* [EXERCISE OBJECTIVE] The task calls for the lines below from the line with "A: It brings" to the line with "Q: Next is heavy", both ends included, copied exactly, without any pictures.

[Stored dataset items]
######
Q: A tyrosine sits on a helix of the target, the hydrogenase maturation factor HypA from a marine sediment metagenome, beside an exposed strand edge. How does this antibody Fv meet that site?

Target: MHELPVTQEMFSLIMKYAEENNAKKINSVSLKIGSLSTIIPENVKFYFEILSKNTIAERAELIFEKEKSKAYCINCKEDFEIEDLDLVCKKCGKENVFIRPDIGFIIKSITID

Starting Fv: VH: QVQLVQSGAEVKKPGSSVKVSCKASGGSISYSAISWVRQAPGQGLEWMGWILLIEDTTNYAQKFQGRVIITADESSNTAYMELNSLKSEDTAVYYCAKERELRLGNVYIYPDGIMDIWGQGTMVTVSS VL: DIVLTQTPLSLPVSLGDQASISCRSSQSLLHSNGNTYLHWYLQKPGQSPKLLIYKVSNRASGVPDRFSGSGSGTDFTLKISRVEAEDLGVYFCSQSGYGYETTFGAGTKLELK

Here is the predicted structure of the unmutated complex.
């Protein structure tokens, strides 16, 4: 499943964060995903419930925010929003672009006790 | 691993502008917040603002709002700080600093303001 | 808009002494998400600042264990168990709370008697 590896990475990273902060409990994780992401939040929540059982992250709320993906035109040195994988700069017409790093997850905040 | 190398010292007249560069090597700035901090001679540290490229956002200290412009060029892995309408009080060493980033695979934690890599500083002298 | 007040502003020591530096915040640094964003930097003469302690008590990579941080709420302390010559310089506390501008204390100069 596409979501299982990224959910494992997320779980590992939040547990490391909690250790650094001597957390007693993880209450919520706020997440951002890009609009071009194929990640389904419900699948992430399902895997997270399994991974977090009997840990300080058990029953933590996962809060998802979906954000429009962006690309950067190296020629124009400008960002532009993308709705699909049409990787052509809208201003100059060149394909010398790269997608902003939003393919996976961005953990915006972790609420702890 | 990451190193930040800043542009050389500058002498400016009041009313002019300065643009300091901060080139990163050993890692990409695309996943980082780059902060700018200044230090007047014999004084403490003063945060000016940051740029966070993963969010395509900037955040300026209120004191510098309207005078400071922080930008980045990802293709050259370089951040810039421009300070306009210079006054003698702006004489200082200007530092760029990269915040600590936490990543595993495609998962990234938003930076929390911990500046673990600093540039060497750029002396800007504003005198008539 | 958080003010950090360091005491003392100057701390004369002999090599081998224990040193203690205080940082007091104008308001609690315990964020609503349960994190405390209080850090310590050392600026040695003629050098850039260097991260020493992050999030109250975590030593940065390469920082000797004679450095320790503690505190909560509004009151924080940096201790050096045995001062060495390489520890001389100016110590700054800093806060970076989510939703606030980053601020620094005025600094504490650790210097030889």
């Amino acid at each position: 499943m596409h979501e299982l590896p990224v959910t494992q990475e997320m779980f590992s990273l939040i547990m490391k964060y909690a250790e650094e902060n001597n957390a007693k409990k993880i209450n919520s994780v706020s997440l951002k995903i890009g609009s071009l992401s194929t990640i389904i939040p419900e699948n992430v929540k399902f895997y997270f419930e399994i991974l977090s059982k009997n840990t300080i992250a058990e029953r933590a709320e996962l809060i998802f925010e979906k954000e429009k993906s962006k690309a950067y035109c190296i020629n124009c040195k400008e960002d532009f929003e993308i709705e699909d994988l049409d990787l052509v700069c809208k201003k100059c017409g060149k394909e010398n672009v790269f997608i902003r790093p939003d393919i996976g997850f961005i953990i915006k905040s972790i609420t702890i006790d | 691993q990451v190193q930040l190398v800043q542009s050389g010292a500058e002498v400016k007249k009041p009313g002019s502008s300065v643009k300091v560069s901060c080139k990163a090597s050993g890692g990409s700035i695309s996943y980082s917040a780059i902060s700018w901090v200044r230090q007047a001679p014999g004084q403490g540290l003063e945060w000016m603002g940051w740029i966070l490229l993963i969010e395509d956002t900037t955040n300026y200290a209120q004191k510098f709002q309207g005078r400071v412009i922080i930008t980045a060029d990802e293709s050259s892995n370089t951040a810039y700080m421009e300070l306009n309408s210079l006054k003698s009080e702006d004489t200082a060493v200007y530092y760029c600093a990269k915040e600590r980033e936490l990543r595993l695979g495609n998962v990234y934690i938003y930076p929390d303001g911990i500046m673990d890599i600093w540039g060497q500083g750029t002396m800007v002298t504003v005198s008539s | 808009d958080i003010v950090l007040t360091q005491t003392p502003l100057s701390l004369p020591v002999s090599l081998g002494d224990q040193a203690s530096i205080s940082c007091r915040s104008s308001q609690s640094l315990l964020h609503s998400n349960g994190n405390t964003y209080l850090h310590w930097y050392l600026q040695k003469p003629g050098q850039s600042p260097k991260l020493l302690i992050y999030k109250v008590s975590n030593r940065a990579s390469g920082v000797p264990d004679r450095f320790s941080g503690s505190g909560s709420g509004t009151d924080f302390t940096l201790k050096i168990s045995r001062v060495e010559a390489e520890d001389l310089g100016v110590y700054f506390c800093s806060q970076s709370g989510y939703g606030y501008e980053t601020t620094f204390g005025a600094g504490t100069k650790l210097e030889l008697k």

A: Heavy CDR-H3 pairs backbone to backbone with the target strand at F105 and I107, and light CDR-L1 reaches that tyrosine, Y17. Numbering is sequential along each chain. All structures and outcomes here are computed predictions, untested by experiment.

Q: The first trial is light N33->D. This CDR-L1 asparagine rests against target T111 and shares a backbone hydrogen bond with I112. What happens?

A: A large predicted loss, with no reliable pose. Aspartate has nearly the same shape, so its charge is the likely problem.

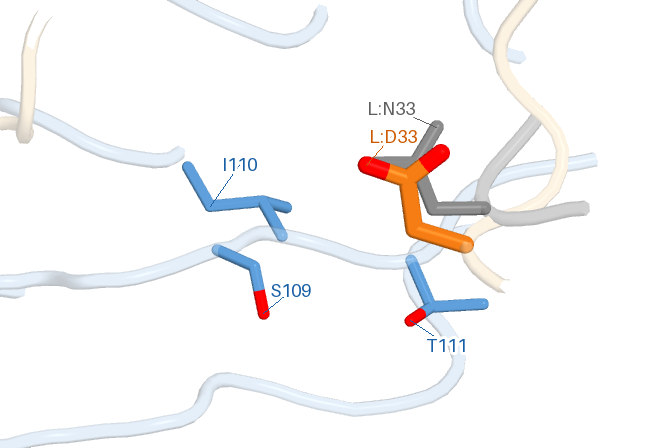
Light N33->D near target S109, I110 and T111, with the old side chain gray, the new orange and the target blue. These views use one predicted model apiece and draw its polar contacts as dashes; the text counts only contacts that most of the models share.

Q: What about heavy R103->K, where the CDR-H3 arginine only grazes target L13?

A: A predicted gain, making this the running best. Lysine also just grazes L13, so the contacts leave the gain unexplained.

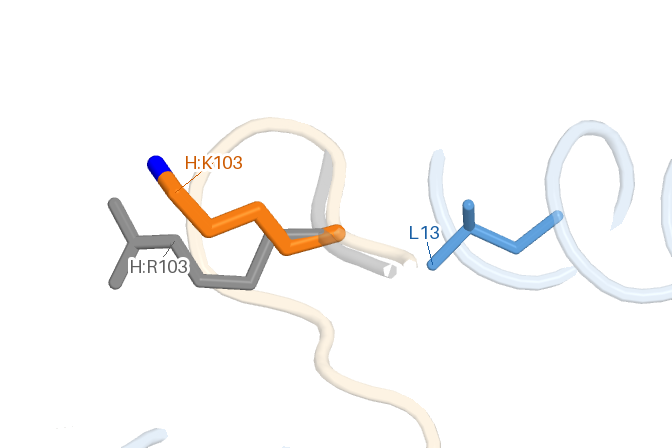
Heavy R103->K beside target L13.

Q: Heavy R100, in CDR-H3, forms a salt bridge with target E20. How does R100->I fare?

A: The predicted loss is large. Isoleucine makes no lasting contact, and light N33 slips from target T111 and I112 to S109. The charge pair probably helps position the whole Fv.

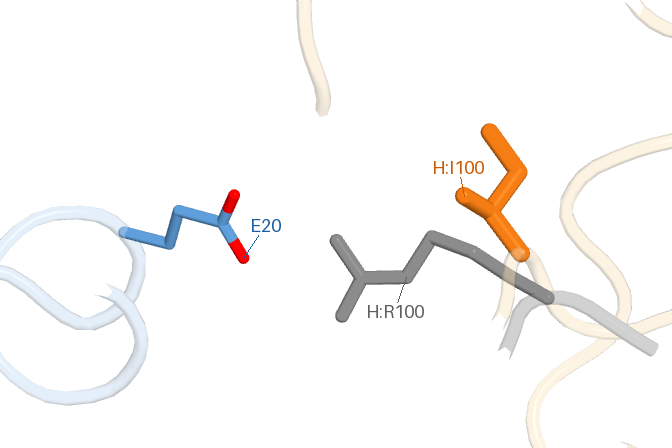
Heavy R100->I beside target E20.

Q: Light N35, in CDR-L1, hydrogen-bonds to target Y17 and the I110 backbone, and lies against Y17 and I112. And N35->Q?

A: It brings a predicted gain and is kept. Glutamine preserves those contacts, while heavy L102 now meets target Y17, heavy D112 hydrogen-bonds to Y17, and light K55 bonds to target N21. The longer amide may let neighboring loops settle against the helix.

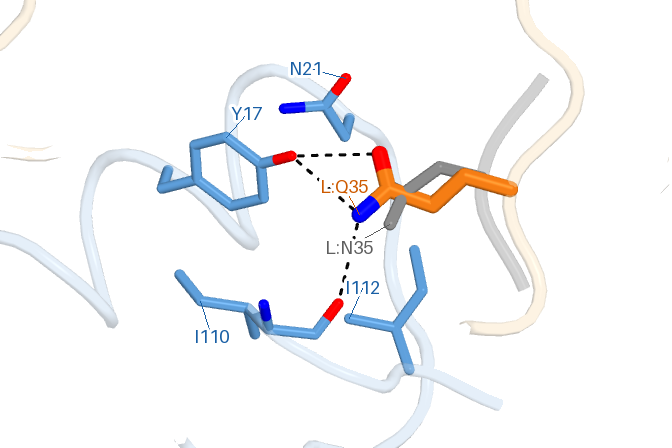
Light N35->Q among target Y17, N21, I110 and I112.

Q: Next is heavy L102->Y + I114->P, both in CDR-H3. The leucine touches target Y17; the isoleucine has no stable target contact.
######
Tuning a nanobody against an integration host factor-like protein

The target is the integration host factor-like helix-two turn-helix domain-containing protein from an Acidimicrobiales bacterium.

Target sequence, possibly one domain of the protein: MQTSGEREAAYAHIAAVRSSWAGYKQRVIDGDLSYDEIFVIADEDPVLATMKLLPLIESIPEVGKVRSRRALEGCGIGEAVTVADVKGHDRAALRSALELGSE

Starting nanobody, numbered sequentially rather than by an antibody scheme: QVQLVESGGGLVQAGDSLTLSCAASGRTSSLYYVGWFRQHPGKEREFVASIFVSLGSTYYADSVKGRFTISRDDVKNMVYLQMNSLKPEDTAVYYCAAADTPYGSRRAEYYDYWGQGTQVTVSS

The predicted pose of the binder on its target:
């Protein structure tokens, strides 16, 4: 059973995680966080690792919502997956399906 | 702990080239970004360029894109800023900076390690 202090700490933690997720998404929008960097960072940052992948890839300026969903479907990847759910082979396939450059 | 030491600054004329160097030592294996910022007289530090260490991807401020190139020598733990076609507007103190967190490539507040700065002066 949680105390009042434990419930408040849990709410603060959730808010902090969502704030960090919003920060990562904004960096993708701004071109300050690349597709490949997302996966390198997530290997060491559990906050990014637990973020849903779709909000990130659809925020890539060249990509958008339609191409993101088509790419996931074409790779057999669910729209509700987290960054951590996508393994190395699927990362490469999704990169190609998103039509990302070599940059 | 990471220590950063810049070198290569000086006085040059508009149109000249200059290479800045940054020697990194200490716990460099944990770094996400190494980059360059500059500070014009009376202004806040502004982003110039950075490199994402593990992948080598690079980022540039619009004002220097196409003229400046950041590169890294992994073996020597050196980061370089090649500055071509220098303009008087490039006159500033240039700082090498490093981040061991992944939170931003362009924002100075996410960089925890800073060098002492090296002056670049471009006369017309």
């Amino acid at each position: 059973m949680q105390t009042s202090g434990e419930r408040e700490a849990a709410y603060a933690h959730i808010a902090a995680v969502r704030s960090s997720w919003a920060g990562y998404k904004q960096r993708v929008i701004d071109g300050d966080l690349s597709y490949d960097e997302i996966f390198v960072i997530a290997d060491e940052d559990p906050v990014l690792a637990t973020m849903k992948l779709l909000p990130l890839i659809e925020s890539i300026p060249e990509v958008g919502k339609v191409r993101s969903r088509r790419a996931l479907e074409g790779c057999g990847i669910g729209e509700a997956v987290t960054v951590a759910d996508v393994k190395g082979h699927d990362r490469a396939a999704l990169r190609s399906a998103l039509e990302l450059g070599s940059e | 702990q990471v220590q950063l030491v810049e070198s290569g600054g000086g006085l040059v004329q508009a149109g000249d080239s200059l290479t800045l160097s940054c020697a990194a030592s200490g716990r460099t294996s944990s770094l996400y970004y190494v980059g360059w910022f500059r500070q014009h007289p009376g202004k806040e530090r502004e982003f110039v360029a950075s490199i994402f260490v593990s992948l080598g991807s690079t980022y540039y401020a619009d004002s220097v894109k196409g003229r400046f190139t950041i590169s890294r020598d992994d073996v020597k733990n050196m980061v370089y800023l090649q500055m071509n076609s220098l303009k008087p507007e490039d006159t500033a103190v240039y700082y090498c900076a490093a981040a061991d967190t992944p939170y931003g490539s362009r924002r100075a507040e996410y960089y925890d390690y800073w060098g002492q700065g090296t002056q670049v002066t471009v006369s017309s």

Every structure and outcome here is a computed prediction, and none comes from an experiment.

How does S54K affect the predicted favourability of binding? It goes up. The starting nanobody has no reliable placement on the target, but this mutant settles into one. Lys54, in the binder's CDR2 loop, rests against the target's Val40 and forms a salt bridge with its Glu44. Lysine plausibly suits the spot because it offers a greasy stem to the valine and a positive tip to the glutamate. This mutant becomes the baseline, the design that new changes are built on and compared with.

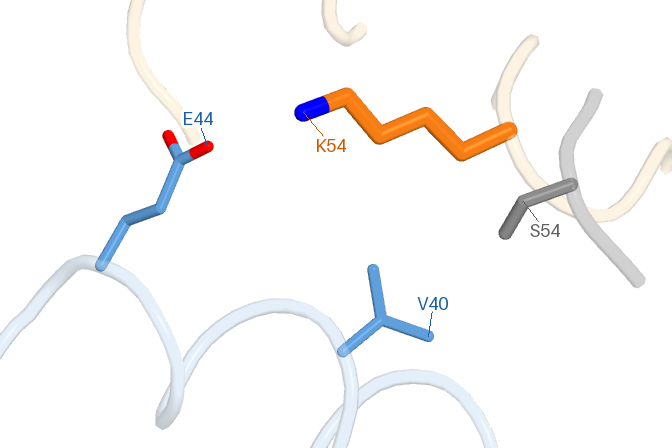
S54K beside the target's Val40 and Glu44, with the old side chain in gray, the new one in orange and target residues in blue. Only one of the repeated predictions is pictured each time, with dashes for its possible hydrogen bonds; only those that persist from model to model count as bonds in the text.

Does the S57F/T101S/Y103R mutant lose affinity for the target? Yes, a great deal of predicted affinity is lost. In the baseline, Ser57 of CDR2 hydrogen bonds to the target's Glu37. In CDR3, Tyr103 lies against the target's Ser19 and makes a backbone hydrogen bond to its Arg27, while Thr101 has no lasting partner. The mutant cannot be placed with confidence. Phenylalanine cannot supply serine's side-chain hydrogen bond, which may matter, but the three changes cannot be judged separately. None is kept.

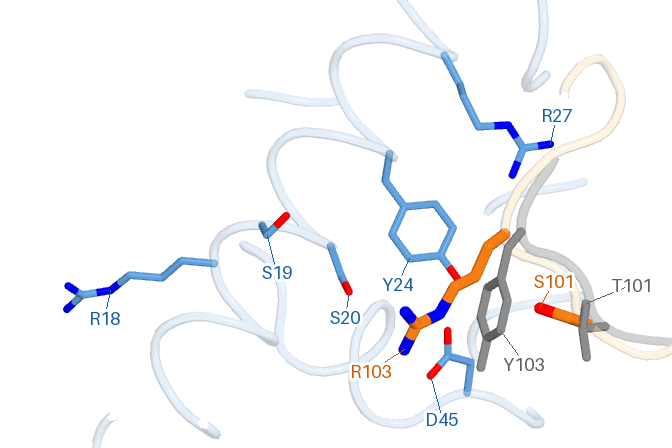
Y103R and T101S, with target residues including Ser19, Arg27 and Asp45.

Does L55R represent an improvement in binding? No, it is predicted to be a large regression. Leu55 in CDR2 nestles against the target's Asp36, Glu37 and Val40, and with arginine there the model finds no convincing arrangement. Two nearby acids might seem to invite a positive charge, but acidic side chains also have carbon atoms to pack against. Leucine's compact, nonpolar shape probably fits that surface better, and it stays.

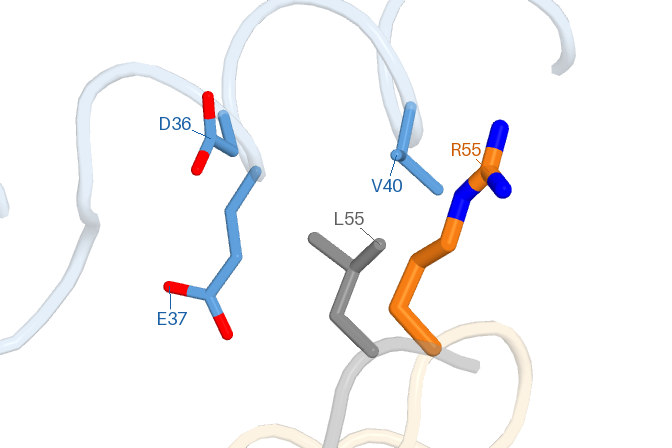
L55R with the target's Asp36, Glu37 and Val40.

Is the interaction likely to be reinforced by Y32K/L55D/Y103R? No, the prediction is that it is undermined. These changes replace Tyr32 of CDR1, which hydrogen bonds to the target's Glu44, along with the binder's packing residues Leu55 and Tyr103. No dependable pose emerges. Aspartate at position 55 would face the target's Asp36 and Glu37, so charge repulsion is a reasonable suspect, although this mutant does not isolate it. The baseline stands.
######
* [RESULT]
A: It brings a predicted gain and is kept. Glutamine preserves those contacts, while heavy L102 now meets target Y17, heavy D112 hydrogen-bonds to Y17, and light K55 bonds to target N21. The longer amide may let neighboring loops settle against the helix.

Light N35->Q among target Y17, N21, I110 and I112.

Q: Next is heavy L102->Y + I114->P, both in CDR-H3. The leucine touches target Y17; the isoleucine has no stable target contact.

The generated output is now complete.